** Study material **
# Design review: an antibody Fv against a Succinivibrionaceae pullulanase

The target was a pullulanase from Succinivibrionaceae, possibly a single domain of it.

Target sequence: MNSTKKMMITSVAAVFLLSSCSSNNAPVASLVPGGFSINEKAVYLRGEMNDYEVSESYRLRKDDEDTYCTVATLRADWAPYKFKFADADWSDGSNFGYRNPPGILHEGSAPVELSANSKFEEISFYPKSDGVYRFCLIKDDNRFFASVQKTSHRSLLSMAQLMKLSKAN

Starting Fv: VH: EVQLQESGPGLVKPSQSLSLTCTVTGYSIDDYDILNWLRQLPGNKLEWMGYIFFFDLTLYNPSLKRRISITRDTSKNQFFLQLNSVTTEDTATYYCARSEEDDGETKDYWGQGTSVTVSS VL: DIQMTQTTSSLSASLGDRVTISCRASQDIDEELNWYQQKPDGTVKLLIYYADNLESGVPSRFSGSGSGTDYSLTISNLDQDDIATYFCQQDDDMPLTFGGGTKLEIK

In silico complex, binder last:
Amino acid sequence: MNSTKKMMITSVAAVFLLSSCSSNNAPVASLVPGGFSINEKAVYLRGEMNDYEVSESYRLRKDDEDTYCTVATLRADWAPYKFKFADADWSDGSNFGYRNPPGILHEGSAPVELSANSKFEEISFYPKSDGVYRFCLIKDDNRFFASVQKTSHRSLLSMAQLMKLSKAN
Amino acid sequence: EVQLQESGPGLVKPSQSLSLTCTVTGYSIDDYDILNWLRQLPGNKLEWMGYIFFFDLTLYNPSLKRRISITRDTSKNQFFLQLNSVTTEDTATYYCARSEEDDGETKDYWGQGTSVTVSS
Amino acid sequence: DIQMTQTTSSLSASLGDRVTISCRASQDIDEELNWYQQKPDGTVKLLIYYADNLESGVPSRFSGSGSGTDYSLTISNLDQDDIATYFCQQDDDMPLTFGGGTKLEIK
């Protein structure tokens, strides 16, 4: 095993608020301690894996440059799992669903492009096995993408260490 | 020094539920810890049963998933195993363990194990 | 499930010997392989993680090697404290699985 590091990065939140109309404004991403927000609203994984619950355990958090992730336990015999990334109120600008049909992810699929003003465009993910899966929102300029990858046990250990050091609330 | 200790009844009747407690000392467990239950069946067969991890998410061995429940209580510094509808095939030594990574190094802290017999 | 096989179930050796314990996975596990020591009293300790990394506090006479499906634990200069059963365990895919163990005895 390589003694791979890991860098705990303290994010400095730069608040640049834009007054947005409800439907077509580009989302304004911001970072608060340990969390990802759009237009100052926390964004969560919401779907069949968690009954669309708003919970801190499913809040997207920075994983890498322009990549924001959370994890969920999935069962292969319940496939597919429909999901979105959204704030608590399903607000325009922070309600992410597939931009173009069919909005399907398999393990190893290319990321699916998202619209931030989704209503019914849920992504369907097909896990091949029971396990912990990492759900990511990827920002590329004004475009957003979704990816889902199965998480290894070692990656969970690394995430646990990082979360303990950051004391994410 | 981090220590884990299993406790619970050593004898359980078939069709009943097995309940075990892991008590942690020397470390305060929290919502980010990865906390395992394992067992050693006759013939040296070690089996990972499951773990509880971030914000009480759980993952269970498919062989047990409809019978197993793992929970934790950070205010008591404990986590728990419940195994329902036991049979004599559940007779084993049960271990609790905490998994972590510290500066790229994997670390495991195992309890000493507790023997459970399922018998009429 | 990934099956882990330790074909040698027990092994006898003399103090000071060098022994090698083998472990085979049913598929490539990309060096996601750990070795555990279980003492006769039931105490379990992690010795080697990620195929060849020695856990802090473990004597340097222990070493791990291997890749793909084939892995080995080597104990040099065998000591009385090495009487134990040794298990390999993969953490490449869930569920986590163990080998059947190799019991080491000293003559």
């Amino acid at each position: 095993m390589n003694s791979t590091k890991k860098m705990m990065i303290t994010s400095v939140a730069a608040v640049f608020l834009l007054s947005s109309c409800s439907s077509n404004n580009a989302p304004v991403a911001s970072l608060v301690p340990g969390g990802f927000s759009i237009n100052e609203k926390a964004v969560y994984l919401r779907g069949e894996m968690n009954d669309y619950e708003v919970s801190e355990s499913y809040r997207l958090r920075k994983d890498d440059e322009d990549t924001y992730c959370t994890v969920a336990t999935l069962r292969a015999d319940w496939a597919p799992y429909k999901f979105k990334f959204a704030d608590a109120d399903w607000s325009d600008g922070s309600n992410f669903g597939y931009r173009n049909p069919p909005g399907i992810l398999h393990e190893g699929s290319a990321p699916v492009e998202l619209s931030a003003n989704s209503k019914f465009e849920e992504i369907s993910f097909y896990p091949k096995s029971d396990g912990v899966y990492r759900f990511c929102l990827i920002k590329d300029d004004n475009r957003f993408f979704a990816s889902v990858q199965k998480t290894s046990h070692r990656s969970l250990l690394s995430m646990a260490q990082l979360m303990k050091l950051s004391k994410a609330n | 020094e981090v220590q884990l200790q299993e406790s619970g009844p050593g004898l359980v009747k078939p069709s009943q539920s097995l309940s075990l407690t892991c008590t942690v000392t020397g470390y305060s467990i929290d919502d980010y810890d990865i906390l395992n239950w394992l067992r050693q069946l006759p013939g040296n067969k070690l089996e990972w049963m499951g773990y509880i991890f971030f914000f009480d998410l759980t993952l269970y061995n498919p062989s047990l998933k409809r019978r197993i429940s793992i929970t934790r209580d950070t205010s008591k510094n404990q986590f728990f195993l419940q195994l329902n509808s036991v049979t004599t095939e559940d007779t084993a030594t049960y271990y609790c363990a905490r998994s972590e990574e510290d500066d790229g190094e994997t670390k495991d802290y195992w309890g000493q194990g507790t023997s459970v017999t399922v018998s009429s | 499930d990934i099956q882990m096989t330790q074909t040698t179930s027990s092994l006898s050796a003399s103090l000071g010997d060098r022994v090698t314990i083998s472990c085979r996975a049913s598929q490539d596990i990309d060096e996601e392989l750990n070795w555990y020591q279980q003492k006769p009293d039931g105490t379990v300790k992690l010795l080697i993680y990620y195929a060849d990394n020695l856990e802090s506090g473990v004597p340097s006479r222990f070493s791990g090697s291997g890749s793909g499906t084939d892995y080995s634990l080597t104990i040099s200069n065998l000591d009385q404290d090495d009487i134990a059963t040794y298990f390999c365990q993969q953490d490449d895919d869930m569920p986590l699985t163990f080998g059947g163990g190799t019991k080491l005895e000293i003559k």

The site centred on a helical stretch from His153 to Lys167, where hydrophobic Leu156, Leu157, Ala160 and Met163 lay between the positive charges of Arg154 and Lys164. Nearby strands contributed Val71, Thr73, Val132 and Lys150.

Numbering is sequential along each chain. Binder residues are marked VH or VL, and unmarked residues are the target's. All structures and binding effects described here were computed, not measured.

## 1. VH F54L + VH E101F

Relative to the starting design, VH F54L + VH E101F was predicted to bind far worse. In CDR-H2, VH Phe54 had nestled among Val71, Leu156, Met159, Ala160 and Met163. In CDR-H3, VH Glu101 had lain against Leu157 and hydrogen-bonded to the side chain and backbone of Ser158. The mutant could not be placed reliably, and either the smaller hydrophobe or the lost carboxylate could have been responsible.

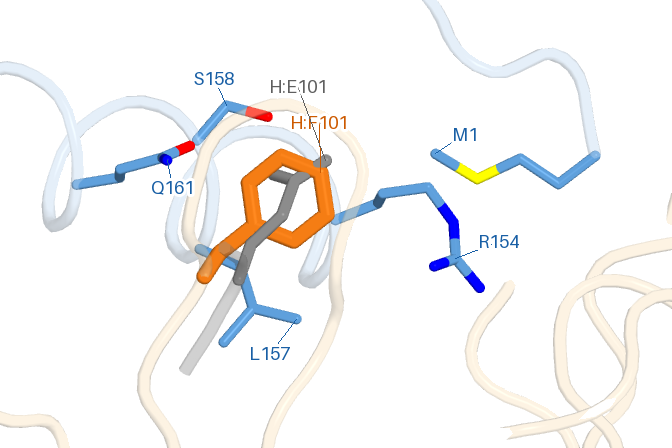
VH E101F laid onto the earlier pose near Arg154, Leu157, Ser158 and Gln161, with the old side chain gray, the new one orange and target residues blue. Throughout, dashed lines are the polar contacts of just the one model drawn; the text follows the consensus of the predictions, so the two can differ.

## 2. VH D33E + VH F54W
--
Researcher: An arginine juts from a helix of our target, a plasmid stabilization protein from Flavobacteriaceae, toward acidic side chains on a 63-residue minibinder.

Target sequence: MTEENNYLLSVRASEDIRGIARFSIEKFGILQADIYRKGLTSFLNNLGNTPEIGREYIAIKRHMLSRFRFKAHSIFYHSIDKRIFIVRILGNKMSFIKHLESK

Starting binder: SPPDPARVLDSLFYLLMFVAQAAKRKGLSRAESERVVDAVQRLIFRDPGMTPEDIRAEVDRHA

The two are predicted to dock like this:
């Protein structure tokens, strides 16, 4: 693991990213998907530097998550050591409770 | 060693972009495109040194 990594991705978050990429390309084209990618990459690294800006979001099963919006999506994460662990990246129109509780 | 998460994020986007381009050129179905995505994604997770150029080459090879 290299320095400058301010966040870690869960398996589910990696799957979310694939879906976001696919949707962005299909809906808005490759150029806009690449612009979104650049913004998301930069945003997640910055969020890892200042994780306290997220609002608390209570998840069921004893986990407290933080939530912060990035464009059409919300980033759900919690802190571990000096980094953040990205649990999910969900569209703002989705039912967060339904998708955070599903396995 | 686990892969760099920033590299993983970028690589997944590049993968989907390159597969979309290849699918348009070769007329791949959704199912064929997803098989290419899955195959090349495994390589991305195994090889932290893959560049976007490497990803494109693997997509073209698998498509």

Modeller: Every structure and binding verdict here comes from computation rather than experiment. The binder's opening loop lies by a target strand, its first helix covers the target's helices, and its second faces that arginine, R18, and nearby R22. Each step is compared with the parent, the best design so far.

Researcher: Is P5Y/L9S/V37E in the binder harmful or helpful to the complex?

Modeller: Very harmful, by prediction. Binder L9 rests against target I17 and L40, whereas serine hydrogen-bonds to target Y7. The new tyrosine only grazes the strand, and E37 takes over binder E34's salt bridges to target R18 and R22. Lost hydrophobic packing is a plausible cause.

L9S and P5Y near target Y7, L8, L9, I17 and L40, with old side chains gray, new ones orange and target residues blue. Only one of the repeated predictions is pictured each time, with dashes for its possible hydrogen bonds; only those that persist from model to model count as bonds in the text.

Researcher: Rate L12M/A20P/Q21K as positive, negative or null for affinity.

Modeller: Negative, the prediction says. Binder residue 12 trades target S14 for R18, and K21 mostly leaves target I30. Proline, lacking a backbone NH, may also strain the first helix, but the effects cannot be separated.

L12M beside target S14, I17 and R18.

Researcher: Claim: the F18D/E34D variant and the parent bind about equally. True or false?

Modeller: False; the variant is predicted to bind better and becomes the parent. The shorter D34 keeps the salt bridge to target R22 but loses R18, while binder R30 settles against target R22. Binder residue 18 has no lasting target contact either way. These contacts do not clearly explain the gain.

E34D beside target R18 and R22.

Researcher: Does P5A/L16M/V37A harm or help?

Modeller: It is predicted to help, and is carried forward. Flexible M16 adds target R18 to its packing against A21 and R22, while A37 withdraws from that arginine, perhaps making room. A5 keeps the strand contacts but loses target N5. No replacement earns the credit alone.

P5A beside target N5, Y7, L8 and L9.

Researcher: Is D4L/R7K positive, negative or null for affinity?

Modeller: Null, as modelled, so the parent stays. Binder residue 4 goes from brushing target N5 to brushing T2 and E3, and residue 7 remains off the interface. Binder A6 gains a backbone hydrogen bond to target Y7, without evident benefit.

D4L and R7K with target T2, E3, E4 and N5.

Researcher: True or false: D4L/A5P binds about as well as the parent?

** Directions **
Write out only the lines that run from the line containing "Modeller: Negative, the" through the line containing "Researcher: True or", both included, exactly as they appear above.

** Result **
Modeller: Negative, the prediction says. Binder residue 12 trades target S14 for R18, and K21 mostly leaves target I30. Proline, lacking a backbone NH, may also strain the first helix, but the effects cannot be separated.

L12M beside target S14, I17 and R18.

Researcher: Claim: the F18D/E34D variant and the parent bind about equally. True or false?

Modeller: False; the variant is predicted to bind better and becomes the parent. The shorter D34 keeps the salt bridge to target R22 but loses R18, while binder R30 settles against target R22. Binder residue 18 has no lasting target contact either way. These contacts do not clearly explain the gain.

E34D beside target R18 and R22.

Researcher: Does P5A/L16M/V37A harm or help?

Modeller: It is predicted to help, and is carried forward. Flexible M16 adds target R18 to its packing against A21 and R22, while A37 withdraws from that arginine, perhaps making room. A5 keeps the strand contacts but loses target N5. No replacement earns the credit alone.

P5A beside target N5, Y7, L8 and L9.

Researcher: Is D4L/R7K positive, negative or null for affinity?

Modeller: Null, as modelled, so the parent stays. Binder residue 4 goes from brushing target N5 to brushing T2 and E3, and residue 7 remains off the interface. Binder A6 gains a backbone hydrogen bond to target Y7, without evident benefit.

D4L and R7K with target T2, E3, E4 and N5.

Researcher: True or false: D4L/A5P binds about as well as the parent?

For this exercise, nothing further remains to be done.